Boeing has already braced investors for a rough quarterly report. Now, new CEO Kelly Ortberg has the chance to share his vision for the troubled manufacturer, from a potential strike-ending labor agreement to a slimmed-down future.

When he takes the mic for his first earnings call as Boeing’s CEO on Wednesday, more than 32,000 striking machinists will start voting on a new, sweetened contract proposal. Results of the labor vote are expected Wednesday night.

Analysts are cautiously optimistic that the new proposal, which requires a simple majority of the vote, could pass, putting an end to the more than five-week work stoppage that has halted most of the company’s production of airplanes and added to its cash burn of about $8 billion in the first half of the year. Boeing last posted an annual profit in 2018.

“I think it’s going to be a tight vote,” Jon Holden, president of the International Association of Machinists and Aerospace Workers District 751, told CNBC on Tuesday.

During Boeing’s earnings call, investors, analysts and the public could get clues from Ortberg about what Boeing will look like in the coming years as well as clearer estimates on the company’s production targets for the next year.

Executives at key Boeing suppliers GE Aerospace and RTX told investors on Tuesday that they are looking toward the work stoppage ending with a new agreement.

RTX CFO Neil Mitchill said on an earnings call that in the company’s Collins unit, commercial aircraft component sales to manufacturers will be flat this year, down from mid-single-digit growth it previously forecast.

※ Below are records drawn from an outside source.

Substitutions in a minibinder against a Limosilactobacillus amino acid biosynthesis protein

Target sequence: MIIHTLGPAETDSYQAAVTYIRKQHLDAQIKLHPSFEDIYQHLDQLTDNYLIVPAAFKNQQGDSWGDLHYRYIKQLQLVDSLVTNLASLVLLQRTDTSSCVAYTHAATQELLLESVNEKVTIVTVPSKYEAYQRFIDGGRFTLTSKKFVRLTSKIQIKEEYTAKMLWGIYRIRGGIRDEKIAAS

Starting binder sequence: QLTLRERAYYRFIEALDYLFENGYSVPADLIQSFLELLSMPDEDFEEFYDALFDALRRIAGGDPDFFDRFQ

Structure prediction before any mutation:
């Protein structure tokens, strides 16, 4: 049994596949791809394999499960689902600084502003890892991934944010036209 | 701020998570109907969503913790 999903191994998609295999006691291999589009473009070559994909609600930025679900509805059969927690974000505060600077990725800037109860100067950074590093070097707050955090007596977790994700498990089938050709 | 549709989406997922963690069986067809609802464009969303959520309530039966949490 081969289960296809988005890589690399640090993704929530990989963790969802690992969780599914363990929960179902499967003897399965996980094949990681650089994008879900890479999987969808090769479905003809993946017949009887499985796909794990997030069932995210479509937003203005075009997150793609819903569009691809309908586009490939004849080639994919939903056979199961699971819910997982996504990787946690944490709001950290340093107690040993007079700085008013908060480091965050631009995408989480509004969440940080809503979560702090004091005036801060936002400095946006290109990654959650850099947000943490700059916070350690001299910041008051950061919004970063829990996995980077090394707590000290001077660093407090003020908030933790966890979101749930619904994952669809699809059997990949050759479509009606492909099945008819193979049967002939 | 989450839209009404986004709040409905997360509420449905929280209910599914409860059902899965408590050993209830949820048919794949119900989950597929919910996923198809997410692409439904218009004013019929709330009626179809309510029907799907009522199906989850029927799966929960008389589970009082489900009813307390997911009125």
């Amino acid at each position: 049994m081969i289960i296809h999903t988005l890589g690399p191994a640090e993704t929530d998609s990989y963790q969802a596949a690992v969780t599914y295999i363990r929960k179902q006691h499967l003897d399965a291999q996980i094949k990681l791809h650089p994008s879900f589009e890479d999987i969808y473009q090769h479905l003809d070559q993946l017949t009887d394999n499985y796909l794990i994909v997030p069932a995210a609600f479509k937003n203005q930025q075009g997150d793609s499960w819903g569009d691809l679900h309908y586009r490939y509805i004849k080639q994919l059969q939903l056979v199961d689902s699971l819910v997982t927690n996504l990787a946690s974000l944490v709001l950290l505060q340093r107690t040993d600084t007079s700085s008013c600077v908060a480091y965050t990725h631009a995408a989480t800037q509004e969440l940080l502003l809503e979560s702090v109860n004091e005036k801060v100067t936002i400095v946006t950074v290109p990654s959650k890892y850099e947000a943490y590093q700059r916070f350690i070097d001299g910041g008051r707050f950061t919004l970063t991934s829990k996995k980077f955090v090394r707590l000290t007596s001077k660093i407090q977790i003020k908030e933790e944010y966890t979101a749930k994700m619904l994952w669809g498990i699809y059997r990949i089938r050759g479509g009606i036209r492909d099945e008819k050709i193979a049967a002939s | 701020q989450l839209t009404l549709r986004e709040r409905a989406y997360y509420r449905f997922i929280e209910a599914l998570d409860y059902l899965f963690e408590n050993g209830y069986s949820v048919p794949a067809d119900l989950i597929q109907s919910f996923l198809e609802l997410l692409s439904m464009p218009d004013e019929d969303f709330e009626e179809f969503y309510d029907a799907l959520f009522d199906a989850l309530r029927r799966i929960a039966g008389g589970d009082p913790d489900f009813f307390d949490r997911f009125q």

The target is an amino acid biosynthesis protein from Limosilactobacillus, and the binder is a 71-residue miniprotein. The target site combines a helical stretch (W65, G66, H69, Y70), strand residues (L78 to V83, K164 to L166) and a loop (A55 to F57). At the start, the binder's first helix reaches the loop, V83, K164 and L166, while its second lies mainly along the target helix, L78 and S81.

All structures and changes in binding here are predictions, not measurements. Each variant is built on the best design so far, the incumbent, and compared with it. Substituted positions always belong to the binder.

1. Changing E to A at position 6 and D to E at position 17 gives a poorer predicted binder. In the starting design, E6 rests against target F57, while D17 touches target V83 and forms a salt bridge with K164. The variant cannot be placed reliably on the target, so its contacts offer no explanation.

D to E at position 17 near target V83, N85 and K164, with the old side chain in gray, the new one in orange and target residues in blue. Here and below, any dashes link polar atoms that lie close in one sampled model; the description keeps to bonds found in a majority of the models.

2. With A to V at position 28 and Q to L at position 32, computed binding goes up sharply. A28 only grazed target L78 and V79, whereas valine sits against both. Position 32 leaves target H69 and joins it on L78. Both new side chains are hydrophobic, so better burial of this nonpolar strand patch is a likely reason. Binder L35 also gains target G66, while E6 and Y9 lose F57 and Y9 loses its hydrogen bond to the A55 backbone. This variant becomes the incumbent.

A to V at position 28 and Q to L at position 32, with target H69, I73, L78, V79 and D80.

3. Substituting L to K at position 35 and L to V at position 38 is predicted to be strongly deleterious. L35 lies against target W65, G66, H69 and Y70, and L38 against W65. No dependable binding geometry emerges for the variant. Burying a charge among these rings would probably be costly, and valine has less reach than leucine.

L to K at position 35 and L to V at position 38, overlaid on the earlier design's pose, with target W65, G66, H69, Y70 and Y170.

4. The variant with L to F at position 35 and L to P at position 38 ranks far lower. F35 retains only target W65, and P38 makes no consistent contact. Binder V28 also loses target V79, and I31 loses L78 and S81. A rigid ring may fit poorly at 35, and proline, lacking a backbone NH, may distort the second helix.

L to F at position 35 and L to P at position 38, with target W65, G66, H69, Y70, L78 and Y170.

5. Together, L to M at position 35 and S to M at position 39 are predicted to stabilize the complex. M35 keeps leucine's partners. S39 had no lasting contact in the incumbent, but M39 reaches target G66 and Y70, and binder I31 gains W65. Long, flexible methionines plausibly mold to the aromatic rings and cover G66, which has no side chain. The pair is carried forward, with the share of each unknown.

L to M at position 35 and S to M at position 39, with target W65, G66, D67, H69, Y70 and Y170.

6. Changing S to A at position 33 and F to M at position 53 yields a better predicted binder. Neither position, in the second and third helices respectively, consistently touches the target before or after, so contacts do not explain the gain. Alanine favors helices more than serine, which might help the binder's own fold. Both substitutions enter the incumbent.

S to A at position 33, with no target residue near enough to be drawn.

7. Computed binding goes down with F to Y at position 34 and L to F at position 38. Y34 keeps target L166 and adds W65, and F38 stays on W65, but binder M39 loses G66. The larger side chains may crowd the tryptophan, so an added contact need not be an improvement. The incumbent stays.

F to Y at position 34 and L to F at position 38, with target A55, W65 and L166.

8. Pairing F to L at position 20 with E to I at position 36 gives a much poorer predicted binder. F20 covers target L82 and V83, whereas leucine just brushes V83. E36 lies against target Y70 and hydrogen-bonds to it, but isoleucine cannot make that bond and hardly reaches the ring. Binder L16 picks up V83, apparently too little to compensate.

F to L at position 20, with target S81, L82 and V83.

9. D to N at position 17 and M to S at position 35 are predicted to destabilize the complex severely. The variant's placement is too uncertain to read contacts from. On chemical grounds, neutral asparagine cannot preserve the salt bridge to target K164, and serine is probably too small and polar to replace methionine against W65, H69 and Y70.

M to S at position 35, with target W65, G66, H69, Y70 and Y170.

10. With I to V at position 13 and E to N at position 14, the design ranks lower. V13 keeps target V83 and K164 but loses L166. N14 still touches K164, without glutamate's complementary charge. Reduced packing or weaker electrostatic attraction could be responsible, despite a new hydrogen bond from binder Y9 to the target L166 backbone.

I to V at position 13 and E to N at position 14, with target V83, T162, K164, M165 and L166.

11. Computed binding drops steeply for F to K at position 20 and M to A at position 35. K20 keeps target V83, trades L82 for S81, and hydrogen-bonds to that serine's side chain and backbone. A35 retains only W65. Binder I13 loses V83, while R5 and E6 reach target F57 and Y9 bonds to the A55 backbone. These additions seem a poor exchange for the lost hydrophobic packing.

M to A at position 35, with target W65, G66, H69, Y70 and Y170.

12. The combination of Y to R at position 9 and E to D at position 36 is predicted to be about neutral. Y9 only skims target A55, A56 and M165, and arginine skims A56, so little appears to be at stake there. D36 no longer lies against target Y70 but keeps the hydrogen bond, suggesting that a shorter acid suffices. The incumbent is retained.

“This outlook assumes that we’re able to restart some level of shipments to Boeing in the fourth quarter, and we see no change to the long-term structural demand” for products to plane makers, he said.

Narrowing businesses

Ortberg, a longtime aerospace veteran who previously ran Rockwell Collins, took the reins at Boeing in early August. His tall order was to right the ship.

The year began with a terrifying midair door plug blowout on one of Boeing’s new 737 Max planes after it left the factory without key bolts reinstalled. The near-catastrophe occurred just as the company’s leaders were hoping to have regained the trust of regulators years after two deadly crashes killed 346 people, the first of them six years ago this month.

Instead, Boeing’s rebuilding year is getting pushed to 2025, and Ortberg has hinted at big changes ahead, promising employees and the public greater focus at the 108-year-old company. Earlier this month, he said Boeing will slash 10% of its global workforce, about 170,000 people.

“We need to be clear-eyed about the work we face and realistic about the time it will take to achieve key milestones on the path to recovery,” he told employees in an Oct. 11 message. “We also need to focus our resources on performing and innovating in the areas that are core to who we are, rather than spreading ourselves across too many efforts that can often result in underperformance and underinvestment.”